Page Repp, Dusk’s founder and festival director, said he is doing whatever he can to help this year’s event run smoothly after a bit of a bumpy past.
“In our first year we had about 20 complaints and in the second year we had two,” Repp said. That was at the festival’s first location at Rillito Park.
He said they learned a lot between the first year and the second, but still had room to grow.
They moved to Armory Park in 2018 and still saw some complaints.
"In real time, we got six the day of the event but after the fact we started talking to neighbors and there were more people that were actually disturbed by it,” he said.
Which is why they spoke with Tucson police, the City of Tucson and neighborhood associations in the area afterward for feedback.
“They were split 50/50,” Repp said about neighborhood association officials. "They agreed to let us try again and said ‘look , if you don’t get it right this time we’re going to have a serious problem.’ So we know what’s at stake, what’s on the line which is why I take this as seriously as I do.”
It’s starts at the stage. The PA system is specifically programmed to have the sound fall off at a specific point. The stage is also 12 feet higher this year which, Repp said, makes a big difference.
"The higher you can get this PA up the better it works to control the sound."
Under the stage the subwoofers are strategically placed in certain directions to control where the sound travels.
“They cancel each other out so when you’re in the front of the audience you can feel exactly how you’re supposed to feel. It cancels out the waves as they go out into the neighborhood.” Repp said.
Further from the stage, technicians are keeping a closer look at the numbers. Microphones are placed on stage, in front of the house booth and around the site to keep an eye on the decibels. There are also five remote monitors out in the nearby neighborhoods.
Sound designer Matt Marcus explained how he tests and monitors the venue’s audio levels prior to Saturday. The monitor works similar to a traffic light. The numbers go from green, yellow and red.
"When the concert is going on what we’re going to aim to have is about 95 decibels [on site] which is kind of a moderately loud level and about 100-105 on stage.” Marcus said.
They even have a set decibel speed limit so if artists go above 99 decibels on the site they can turn it down from a master board.
Repp said Dusk crews are planning to see about 70 to 65 decibels in the surrounding neighborhoods, but will keep a close eye on it.
It’s to make sure this year goes smoothly, or the neighborhood associations could make it the festivals last at Amory Park.
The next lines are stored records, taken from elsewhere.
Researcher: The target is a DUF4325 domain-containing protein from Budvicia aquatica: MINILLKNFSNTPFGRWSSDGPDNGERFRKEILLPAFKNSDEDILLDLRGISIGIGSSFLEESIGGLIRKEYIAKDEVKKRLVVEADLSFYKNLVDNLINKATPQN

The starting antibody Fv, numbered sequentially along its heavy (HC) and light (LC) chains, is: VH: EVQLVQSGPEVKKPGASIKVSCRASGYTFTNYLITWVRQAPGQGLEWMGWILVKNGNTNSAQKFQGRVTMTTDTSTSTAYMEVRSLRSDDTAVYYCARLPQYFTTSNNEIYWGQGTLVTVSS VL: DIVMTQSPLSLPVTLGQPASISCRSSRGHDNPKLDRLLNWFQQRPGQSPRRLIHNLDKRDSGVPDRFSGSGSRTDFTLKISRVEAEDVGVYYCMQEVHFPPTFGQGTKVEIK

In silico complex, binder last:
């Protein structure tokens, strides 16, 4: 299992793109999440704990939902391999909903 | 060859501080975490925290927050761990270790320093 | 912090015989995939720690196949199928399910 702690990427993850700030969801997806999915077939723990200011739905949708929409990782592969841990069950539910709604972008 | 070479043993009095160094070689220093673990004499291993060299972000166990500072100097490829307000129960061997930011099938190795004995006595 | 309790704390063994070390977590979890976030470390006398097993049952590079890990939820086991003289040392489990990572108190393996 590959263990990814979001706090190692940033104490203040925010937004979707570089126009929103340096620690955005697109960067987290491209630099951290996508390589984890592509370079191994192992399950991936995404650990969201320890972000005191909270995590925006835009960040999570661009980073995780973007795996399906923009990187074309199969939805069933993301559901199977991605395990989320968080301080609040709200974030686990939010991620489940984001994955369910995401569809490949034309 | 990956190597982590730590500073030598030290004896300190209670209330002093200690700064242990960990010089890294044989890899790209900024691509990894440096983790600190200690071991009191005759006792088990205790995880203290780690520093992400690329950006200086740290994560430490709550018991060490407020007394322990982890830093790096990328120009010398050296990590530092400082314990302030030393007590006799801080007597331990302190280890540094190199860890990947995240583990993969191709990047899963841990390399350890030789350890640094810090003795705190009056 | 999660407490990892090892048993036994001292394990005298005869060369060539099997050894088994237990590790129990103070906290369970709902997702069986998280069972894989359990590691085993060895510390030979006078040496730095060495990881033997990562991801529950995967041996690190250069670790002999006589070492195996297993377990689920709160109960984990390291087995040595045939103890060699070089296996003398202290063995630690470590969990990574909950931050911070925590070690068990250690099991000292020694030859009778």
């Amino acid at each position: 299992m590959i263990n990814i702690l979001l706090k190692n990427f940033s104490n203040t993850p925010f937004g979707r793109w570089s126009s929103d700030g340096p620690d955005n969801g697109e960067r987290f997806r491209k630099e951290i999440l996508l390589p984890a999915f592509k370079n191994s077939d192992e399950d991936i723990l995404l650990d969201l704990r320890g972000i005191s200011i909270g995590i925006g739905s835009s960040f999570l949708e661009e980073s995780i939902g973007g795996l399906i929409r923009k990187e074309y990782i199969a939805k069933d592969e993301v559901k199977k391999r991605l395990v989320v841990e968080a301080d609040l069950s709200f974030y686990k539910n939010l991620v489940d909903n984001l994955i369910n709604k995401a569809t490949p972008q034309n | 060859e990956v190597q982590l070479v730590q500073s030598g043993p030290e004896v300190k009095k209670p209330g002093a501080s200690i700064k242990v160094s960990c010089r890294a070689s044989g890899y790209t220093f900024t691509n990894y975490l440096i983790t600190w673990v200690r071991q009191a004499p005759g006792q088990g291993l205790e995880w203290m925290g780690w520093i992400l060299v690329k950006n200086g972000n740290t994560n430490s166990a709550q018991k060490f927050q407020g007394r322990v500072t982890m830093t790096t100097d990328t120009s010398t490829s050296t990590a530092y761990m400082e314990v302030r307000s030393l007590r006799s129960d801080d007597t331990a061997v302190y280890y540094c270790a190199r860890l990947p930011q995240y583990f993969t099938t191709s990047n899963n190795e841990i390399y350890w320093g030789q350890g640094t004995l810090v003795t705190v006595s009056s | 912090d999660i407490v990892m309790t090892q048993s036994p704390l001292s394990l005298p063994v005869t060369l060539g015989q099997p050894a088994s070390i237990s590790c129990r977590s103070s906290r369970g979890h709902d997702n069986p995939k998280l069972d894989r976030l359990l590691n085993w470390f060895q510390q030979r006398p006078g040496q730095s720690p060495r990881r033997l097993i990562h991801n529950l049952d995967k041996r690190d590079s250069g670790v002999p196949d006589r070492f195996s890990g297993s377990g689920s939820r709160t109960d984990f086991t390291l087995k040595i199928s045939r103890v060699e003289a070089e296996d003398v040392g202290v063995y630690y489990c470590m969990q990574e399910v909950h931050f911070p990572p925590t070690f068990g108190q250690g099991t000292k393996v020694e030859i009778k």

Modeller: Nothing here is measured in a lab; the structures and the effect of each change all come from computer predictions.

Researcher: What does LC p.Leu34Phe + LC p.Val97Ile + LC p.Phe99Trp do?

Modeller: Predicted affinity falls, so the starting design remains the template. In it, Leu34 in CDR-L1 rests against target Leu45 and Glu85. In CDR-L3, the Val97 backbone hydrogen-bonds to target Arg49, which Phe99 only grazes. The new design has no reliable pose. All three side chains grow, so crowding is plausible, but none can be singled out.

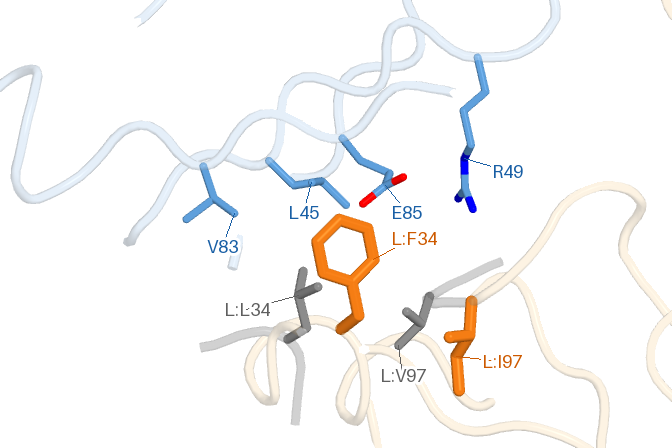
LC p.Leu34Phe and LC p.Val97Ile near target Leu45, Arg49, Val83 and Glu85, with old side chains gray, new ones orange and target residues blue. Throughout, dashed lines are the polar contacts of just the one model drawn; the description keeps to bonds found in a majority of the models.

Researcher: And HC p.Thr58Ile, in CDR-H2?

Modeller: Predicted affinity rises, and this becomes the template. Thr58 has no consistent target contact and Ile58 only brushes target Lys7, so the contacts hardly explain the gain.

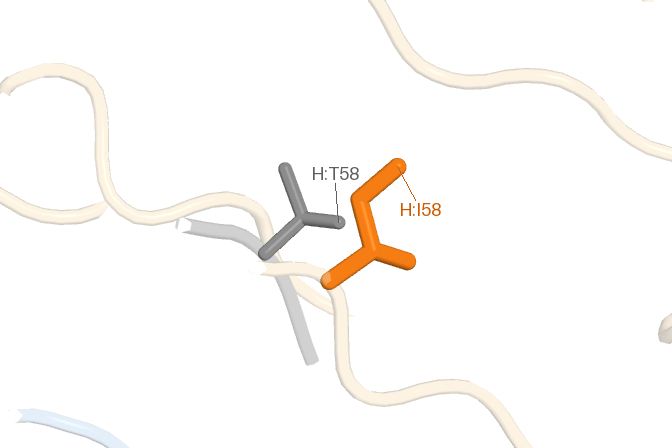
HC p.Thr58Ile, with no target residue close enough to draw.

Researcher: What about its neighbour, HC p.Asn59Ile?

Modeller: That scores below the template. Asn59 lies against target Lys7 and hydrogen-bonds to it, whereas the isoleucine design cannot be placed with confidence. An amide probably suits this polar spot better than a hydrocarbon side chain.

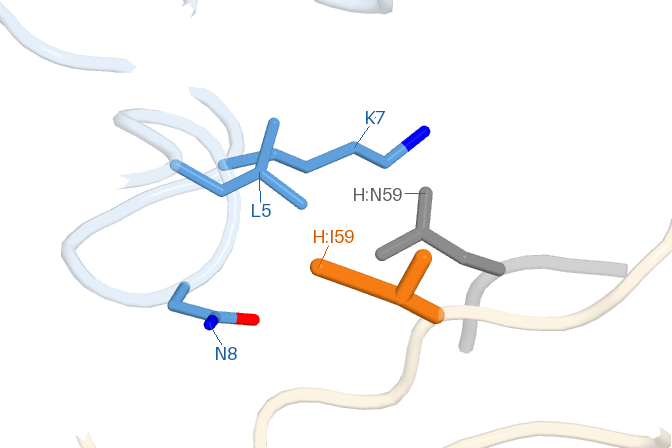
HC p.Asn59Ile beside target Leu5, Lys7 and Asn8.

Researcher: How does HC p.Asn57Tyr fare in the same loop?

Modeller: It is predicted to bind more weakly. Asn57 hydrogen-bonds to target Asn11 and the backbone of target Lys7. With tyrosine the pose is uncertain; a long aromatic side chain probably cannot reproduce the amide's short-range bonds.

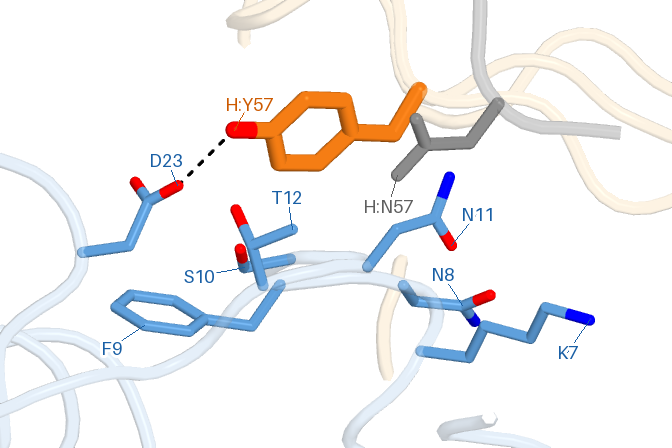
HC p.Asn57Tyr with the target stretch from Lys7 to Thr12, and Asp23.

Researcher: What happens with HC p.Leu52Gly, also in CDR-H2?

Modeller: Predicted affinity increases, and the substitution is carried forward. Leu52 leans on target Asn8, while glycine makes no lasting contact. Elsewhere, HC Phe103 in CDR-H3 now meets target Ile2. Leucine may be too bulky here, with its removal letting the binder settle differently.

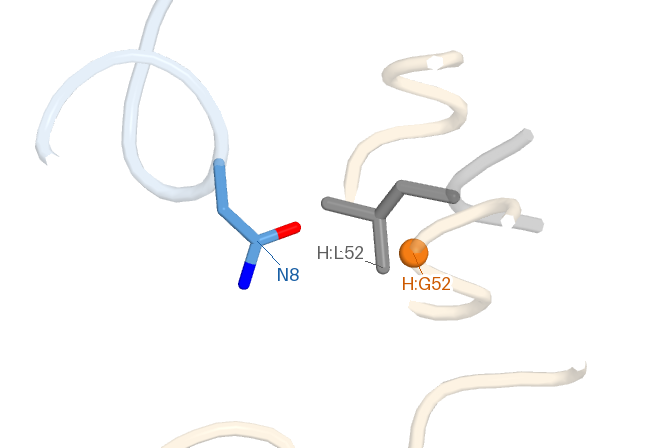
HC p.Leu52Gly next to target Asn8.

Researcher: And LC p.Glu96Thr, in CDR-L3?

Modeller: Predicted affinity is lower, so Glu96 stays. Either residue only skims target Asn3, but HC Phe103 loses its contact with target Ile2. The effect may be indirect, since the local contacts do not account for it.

"I respect the neighbors and their wishes and if we’re not able to do a good enough job I think there has to be a serious conversation about moving,” Repp said.
It’ll take till the end of this weekend to know if their hard work paid off, but they’re willing to put in the time to make sure this festival starts on the right note.
To help cut down on complaints, the festival will end an hour earlier on each day. Saturday will go until 11p.m. and Sunday until 10p.m.